As described above, according to the present invention, on the condition that the light receiving element receives and outputs the light of the light emitting element that emits light intermittently in synchronization with a specific cycle of the AC power supply, there is no abnormality in the detector and the thyristor is in a non-operating state. Since the structure is configured to judge that the thyristor is conductive, it is possible to obtain a highly reliable thyristor non-conduction detector that can reliably eliminate the problem of erroneously detecting non-conduction even though the thyristor is conductive. There is.

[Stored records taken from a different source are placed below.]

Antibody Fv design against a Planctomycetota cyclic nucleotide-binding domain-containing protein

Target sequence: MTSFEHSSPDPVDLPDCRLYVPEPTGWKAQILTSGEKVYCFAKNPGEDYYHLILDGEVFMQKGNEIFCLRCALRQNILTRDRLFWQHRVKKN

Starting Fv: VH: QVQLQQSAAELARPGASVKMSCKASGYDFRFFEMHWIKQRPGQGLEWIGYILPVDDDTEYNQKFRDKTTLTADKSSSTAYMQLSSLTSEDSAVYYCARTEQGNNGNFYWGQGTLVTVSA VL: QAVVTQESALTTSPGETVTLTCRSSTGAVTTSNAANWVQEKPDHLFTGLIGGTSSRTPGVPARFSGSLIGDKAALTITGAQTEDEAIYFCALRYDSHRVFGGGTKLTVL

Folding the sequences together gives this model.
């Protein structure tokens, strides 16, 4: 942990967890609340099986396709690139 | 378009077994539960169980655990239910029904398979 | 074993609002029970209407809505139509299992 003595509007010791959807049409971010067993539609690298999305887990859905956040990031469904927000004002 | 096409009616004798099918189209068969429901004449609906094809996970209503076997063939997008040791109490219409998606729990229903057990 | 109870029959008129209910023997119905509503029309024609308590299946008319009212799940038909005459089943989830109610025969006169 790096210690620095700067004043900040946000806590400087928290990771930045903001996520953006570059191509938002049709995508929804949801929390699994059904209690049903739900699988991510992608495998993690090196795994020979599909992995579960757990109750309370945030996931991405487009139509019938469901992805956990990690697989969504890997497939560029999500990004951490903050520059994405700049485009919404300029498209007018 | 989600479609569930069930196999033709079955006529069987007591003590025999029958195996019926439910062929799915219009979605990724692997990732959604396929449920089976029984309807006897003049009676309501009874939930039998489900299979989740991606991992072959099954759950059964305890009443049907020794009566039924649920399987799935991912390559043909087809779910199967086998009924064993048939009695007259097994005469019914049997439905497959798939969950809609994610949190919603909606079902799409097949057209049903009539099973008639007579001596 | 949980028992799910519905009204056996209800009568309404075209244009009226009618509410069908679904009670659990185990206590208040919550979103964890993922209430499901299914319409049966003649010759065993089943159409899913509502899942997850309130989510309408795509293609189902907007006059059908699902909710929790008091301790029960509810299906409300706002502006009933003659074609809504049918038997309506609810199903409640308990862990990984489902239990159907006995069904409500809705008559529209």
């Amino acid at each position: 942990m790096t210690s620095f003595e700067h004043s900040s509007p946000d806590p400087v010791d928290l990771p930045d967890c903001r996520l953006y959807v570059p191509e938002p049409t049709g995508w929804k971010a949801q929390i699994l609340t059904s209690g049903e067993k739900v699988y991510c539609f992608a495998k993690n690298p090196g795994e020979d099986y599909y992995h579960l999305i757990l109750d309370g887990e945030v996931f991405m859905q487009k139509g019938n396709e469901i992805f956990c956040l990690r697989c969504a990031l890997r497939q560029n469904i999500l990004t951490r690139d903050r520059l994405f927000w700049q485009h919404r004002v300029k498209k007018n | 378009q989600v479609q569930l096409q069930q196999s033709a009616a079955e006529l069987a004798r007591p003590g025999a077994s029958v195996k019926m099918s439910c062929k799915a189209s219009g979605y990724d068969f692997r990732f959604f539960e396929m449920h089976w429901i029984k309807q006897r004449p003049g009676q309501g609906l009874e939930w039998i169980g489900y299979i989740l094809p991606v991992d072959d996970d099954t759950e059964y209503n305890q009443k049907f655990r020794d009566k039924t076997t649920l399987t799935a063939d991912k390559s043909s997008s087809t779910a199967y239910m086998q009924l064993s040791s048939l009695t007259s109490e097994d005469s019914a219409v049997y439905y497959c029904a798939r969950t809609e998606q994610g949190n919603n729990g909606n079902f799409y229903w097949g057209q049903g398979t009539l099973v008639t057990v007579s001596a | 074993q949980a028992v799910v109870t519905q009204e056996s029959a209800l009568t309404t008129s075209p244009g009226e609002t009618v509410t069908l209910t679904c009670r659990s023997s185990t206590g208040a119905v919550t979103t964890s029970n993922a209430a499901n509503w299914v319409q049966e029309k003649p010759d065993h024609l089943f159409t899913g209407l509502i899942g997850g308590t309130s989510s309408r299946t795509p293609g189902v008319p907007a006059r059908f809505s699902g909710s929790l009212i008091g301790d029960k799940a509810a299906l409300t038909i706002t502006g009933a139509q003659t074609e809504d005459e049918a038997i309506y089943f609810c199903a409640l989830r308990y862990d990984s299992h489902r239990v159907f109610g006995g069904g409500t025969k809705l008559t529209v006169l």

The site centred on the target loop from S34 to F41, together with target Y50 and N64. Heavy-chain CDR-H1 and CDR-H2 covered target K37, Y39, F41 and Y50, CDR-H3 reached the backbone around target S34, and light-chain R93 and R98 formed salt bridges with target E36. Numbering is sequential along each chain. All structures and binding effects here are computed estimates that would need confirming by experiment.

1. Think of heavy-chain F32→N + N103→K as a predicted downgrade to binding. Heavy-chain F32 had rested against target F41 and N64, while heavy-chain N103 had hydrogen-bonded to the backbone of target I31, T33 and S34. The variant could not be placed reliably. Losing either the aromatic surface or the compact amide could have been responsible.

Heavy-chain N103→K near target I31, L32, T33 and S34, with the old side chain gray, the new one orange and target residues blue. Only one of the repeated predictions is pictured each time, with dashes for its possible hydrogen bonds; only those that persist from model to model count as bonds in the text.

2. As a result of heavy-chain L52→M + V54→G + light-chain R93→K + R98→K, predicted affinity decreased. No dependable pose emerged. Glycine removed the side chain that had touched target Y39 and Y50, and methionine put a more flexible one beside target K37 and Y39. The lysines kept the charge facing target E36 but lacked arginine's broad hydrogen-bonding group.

[Brief explanation of drawings]

FIG. 1 is a circuit diagram of a thyristor non-conduction detector according to an embodiment of the present invention, FIG. 2 is a timing chart showing the circuit operation, and FIG. 3 is a schematic diagram of a conventional thyristor non-conduction detector. 2 is a thyristor, 7 is a light emitting element, 9 is a light receiving element, 10 is a clock pulse oscillator, 11 is a first counter, 12 is a second counter, 13 is an OR circuit, and 14 is an AND circuit. In addition, in the figures, the same numerals indicate the same or equivalent parts 0 Patent applicant Mitsubishi Electric Co., Ltd. agent Patent attorney 1) Hiroshi Sawa (2 others) to tltz t3 Procedure corrector (spontaneous)

Claims (1)

[Claims] A thyristor to which an alternating voltage of a specific period is applied, a light emitting element connected in parallel with the thyristor, a light receiving element receiving light from the light emitting element, and a clock pulse from a clock pulse oscillator are counted to obtain a count value. a first counter that outputs an output when it exceeds a certain value and is reset with the output of the light receiving element "0"; and a first counter that counts the clock pulses and outputs when the counted value exceeds a certain value and outputs the output of the light receiving element "1".
”; and a second counter that is reset by
A thyristor non-conduction detector comprising: an OR circuit that logics the output of a counter; and an AND circuit that outputs "1" when the output of the OR circuit is "0" and the output of the light receiving element is "1".